Paul was on the swing set now, flying high into the blue sky. He wore the crinoids on a long piece of string around his neck; they lifted and fell, bouncing against his small chest, sometimes snapping against the chains of the swing.

"Paul," Norah called, her voice drifting in clearly through open screen. "Paul, take that thing off your neck. It's dangerous."

David took his drink and went outside. He met Norah on the lawn.

"Don't," he said softly, putting his hand on her arm. "He made it himself."

"I know. I gave him the string. But he can wear it later. If he slips while he's playing and it gets caught, it could choke him."

She was so tense; he let his hand fall.

"That's not likely," he said, wishing he could erase their loss and what it had done to them both. "Nothing bad is going to happen to him, Norah."

"You don't know that."

"Even so, David's right, Norah."

The voice came from behind. He turned to see Bree, whose wild-ness and passions and beauty moved like a wind through their house. She was wearing a spring dress of filmy material, which seemed to float around her as she moved, and holding hands with a young man, shorter than she: clean-cut, with short reddish hair, wearing sandals and an open collar.

"Bree, honestly, it could catch and he could choke," Norah insisted, turning too.

"He's swinging," Bree told her lightly, as Paul flew high against the sky, his head tipped back, sun on his face. "Look at him, he's so happy. Don't make him get down and get all worried. David's right. Nothing's going to happen."

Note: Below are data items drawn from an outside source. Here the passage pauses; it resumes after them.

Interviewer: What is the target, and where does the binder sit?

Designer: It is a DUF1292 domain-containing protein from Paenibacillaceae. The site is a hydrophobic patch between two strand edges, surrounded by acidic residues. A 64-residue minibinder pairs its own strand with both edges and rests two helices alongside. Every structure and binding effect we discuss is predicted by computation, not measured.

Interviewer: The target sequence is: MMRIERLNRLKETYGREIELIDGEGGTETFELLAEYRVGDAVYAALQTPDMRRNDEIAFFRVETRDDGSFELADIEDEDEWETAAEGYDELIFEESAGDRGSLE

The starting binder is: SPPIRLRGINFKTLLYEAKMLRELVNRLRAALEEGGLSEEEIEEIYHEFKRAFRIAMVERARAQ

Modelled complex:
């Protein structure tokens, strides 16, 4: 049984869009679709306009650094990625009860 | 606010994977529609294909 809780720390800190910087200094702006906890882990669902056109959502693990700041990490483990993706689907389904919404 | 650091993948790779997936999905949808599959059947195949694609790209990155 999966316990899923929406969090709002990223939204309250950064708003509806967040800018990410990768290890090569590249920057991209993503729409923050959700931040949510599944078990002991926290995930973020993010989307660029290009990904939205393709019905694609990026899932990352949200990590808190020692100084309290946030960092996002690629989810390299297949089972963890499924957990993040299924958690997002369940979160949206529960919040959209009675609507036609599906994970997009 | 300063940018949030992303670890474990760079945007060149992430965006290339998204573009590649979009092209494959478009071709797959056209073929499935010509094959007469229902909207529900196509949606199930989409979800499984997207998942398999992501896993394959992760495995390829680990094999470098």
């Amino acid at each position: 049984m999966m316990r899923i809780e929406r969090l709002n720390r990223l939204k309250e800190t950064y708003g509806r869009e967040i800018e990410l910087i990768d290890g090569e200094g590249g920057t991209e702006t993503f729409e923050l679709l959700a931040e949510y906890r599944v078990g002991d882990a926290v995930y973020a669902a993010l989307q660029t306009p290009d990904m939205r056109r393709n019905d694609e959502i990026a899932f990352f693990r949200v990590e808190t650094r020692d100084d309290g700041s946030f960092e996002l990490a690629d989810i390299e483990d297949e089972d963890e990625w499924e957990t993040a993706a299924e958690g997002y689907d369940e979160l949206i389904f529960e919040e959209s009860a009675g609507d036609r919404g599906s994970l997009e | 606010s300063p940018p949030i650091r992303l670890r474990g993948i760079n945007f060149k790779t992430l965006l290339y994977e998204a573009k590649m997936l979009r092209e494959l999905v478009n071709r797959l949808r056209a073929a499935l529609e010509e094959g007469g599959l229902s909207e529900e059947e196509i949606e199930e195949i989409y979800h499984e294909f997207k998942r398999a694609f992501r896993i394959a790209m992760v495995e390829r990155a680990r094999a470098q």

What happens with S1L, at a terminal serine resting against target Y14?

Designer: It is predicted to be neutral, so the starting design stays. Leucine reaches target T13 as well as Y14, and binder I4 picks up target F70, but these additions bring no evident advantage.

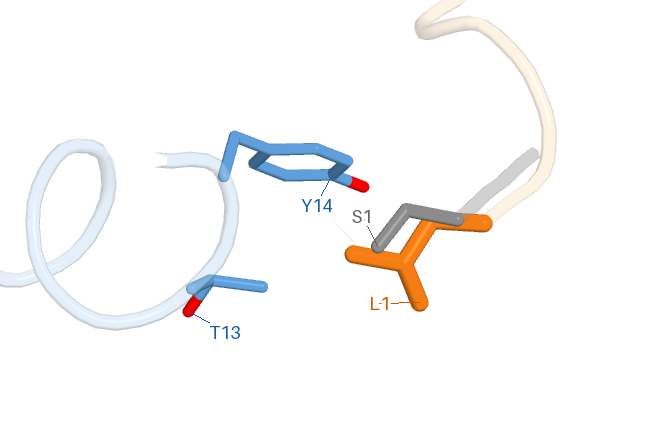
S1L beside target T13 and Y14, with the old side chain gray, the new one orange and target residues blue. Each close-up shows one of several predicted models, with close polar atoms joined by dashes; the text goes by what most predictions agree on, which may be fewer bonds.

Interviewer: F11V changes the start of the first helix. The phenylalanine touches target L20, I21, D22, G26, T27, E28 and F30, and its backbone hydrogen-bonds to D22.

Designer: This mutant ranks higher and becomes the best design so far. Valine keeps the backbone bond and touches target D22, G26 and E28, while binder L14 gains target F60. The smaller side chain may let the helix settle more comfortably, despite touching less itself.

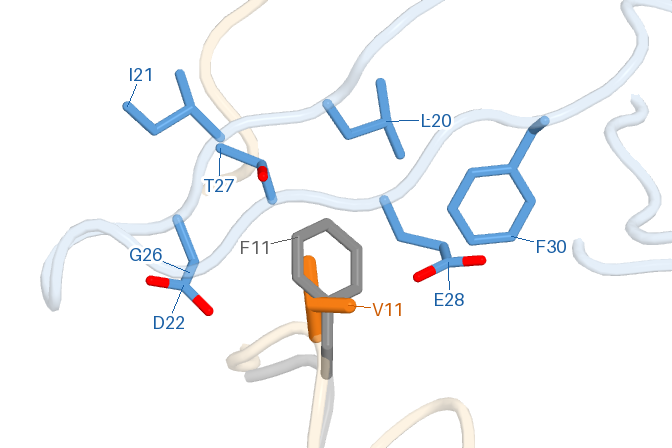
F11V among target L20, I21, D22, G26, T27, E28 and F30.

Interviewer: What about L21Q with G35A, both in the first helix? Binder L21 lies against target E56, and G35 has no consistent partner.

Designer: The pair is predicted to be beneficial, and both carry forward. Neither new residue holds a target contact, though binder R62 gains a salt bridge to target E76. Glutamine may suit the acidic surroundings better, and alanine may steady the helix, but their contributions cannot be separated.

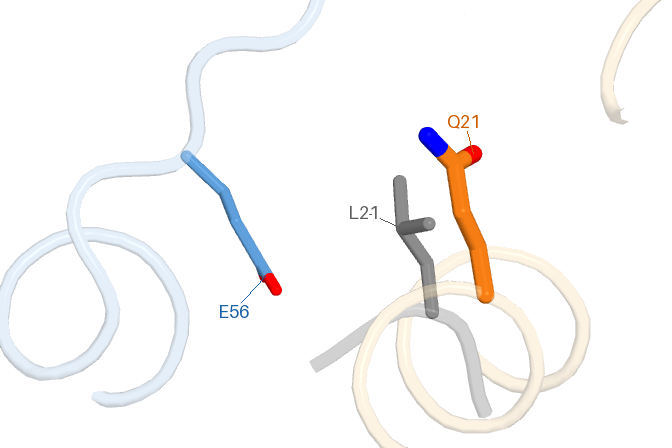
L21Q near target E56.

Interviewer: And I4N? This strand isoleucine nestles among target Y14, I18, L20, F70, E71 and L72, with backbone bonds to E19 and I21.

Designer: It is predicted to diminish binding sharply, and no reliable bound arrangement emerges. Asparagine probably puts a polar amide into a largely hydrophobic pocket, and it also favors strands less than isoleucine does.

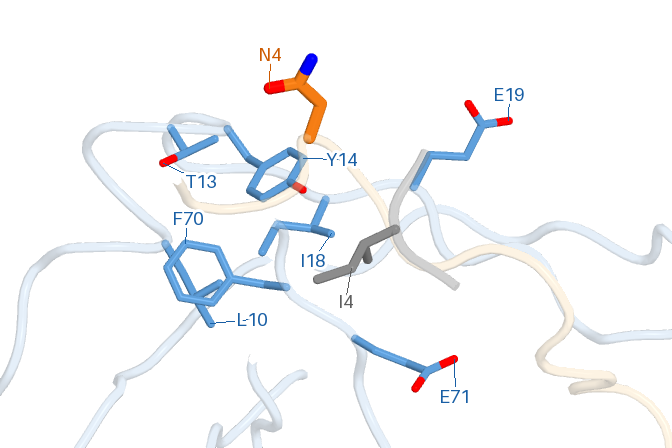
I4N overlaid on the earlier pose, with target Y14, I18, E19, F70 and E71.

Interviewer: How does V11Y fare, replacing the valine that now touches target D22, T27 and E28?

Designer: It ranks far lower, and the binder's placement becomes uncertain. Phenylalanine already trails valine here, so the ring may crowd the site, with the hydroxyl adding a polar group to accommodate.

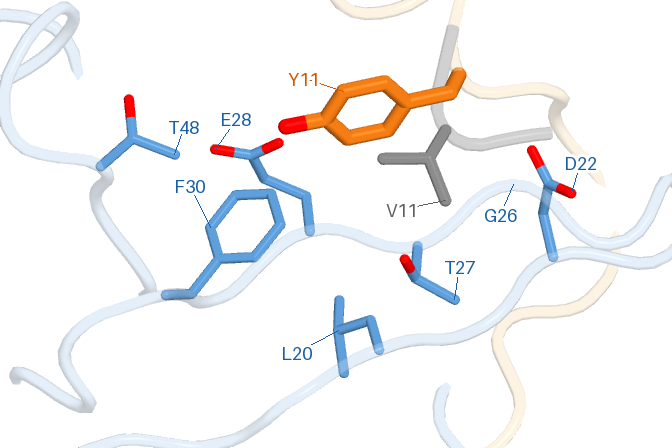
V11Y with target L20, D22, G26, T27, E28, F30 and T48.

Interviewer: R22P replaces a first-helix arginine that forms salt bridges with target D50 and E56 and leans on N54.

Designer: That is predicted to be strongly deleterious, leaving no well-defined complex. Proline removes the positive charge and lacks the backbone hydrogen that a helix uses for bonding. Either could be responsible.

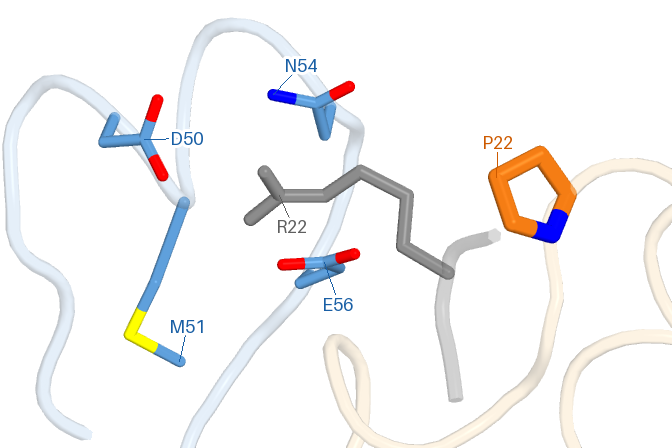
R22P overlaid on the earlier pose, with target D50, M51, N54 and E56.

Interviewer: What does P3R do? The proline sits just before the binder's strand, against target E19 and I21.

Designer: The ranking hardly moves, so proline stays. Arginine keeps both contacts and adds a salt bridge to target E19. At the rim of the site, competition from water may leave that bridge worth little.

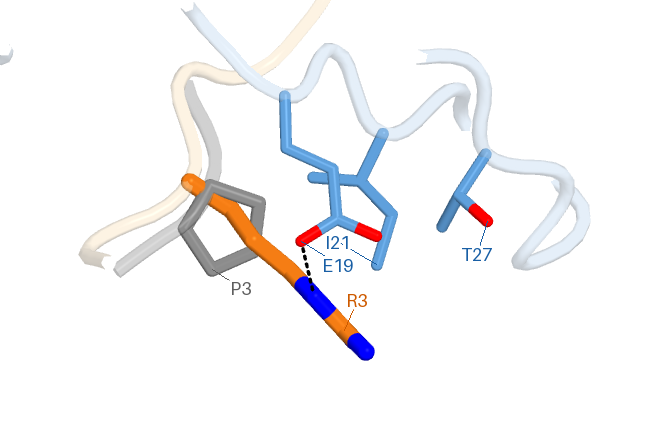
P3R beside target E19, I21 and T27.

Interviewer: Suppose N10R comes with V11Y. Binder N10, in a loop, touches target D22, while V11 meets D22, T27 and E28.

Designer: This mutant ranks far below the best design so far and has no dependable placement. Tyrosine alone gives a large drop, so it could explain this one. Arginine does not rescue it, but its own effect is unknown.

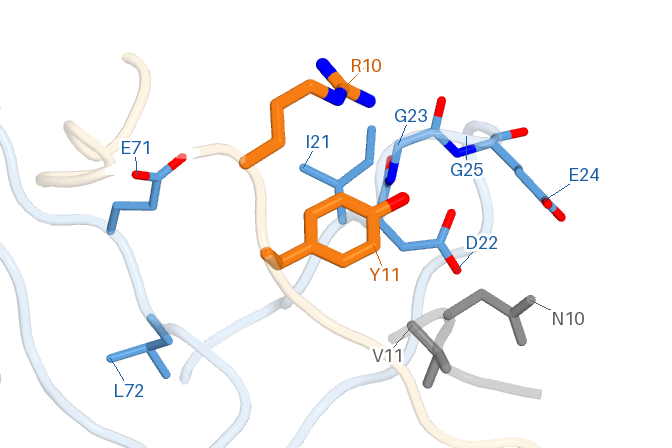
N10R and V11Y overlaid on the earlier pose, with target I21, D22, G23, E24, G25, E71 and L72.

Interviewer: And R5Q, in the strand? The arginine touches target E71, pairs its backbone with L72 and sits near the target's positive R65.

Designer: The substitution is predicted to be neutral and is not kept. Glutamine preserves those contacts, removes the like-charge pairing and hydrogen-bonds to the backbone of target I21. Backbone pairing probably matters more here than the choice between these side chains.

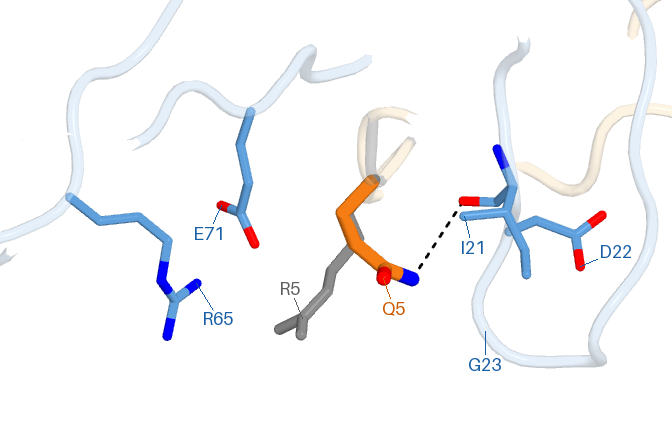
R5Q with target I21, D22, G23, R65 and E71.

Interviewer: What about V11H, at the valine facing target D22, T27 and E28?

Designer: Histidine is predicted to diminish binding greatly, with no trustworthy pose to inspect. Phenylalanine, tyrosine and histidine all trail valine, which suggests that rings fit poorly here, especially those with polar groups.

Norah forced a smile. "No? The world could end. You said so yourself just yesterday."

"But that was yesterday," Bree said. She touched Norah's arm and they exchanged a long look, connected for a moment in a way that excluded everyone else. David watched with a rush of longing and with a sudden memory of his own sister, the two of them hiding under the kitchen table, peeking through the folds of oilcloth, stifling their laughter. He remembered her eyes and the warmth of her arm and the joy of her company.

"What happened yesterday?" David asked, pushing away the memory, but Bree ignored him, talking to Norah,

"I'm sorry, Sis," she said. "Things were a little crazy yesterday. I was out of line."

"I'm sorry too," Norah said. "I'm glad you came to the party."

"What happened yesterday? Were you at the fire, Bree?" David asked again. He and Norah had woken in the night to sirens, to the acrid smell of smoke and a strange glow in the sky. They had come outside to stand with their neighbors on the dark quiet lawns, their ankles growing wet with dew while on campus the ROTC building burned. For days the protests had been growing, layers of tension in the air, invisible but real, while in towns along the Mekong River bombs fell and people ran, cradling their dying children in their arms. Across the river in Ohio now, four students lay dead. But no one had imagined this in Lexington, Kentucky: a Molotov cocktail and a building in flames, police pouring into the streets.

Bree turned to him, her long hair swinging over her shoulders, and shook her head. "No. I wasn't there, but Mark was." She smiled at the young man beside her and slipped her slender arm through his. "This is Mark Bell."

"Mark fought in Vietnam," Norah added. "He's here protesting the war."

"Ah," David said. "An agitator."

"A protester, I believe," Norah corrected, waving across the lawn. "There's Kay Marshall," she said. "Will you excuse me?"

"A protester, then," David repeated, watching Norah walk away, the breeze moving lightly against the sleeves of her silk suit.

"That's right," Mark said. He spoke with self-mocking intentness and a faint familiar accent that reminded David of his father's voice, low and melodic. "The relentless pursuit of equity and justice."

"You were on the news," David said, remembering him all at once. "Last night. You were giving some kind of speech. So. You must be glad about the fire."

Mark shrugged. "Not glad. Not sorry. It happened, that's all. We go on."